Top left: Students learn about virus threats. Top right: Joe DeRisi shows off a Nodamura
virus, a common virus that infects mammals and insects. Bottom left: Eva Harris talks
about her work in Nicaragua. Bottom right: Students help each other identify mystery
viruses using microarray data from Joe DeRisi's lab.

photographs by Paul Fetters

Viral Outbreak: The Science of Emerging Disease

The 2010 Holiday Lectures on Science.

Viruses that kill by causing SARS and dengue fever. Viruses that fell parrots and destroy colonies of bees. Almost 200 high school students from across the Washington, D.C., area learned firsthand how scientists study the emergence and spread of these and other deadly viruses on December 2–3 at the 2010 Holiday Lectures on Science. At least 3,000 others watched the live webcast of the lecture series, Viral Outbreak: The Science of Emerging Disease.

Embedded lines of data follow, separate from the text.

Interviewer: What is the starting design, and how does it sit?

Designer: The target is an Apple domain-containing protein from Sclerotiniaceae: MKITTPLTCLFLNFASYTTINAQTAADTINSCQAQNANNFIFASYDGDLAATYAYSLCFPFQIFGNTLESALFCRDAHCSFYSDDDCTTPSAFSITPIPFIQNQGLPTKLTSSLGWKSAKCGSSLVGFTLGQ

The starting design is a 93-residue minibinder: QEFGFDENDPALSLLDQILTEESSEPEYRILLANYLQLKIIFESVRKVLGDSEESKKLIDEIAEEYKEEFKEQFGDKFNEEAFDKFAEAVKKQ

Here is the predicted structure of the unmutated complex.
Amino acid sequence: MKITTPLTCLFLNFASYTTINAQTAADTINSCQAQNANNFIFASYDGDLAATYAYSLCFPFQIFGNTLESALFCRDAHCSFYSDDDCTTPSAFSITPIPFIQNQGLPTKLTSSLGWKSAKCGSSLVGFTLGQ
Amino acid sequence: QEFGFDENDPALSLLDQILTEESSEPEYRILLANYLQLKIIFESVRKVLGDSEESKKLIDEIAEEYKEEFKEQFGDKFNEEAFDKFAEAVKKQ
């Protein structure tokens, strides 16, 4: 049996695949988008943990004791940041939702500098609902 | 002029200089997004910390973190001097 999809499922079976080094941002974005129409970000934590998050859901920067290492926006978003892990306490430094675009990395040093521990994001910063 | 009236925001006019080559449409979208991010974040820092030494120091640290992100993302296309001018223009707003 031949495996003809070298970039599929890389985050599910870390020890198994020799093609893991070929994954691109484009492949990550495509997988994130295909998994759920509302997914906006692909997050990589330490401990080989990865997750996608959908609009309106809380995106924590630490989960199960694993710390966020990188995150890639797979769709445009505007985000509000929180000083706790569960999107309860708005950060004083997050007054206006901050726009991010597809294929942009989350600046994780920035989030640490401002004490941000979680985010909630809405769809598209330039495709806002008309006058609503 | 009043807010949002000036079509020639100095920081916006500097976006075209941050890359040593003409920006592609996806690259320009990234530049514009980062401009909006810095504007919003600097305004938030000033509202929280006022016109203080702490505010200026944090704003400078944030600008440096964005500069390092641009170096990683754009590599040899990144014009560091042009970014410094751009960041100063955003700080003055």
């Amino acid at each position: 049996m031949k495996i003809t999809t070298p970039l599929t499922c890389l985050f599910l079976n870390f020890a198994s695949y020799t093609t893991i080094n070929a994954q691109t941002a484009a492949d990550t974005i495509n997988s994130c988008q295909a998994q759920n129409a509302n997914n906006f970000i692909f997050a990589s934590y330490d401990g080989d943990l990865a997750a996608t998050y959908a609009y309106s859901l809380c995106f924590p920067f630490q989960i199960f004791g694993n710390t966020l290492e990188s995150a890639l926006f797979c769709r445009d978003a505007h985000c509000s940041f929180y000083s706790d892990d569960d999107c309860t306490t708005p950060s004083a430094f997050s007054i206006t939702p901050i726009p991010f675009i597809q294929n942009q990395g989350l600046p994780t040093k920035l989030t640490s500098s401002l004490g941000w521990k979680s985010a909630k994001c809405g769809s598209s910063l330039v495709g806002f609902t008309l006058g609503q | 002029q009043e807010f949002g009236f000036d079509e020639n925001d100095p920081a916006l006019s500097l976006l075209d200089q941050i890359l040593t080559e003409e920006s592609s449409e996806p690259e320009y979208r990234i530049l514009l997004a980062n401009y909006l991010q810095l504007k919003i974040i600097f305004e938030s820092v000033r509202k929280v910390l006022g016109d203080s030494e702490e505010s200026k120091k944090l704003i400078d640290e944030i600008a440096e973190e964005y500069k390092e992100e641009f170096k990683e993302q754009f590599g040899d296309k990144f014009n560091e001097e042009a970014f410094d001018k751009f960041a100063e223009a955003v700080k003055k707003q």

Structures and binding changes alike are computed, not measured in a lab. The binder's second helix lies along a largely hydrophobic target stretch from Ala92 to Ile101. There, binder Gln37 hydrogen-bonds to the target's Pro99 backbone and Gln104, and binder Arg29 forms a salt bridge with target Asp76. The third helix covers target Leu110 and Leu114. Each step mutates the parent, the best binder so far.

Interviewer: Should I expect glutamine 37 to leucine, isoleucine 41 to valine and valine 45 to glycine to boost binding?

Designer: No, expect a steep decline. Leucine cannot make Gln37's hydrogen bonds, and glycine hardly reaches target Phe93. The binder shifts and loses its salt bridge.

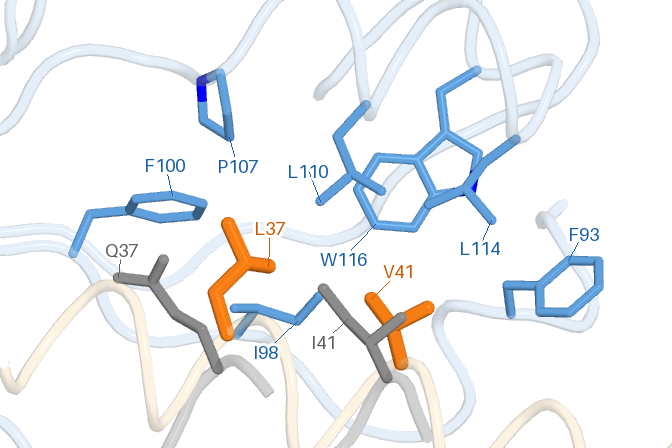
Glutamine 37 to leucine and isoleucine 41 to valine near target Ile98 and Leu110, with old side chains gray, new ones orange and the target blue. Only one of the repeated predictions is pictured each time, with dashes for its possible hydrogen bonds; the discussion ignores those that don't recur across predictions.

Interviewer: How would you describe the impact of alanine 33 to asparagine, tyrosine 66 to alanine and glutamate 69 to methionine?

Eva Harris, a professor at the University of California, Berkeley, told students about her experience studying dengue fever with scientists and clinicians in Nicaragua and their efforts to improve detection and treatment. Harris showed a music video produced by local musicians that helped educate the public on how to control mosquitoes, which carry the virus.

The students also learned how scientists identify previously unknown viruses from HHMI investigator Joseph L. DeRisi, aof the University of California, San Francisco. DeRisi showed them how he distinguishes new threats from older viruses by using a microchip technology he developed called Virochip. He also described the different types of viruses and gave each student a brightly colored, racquetball-sized virus model created on a three-dimensional printer in his lab.

After the lectures, students got to try their hands at virus identification, working in small teams to analyze virus data from DeRisi's lab, or talk with public health experts who work to control the spread of mosquito-borne diseases in the United States, such as dengue fever and West Nile virus.

In addition to the students, 14 teachers from the United States and Canada attended the lectures and spent the next few days brainstorming to create related lessons as a resource for other teachers.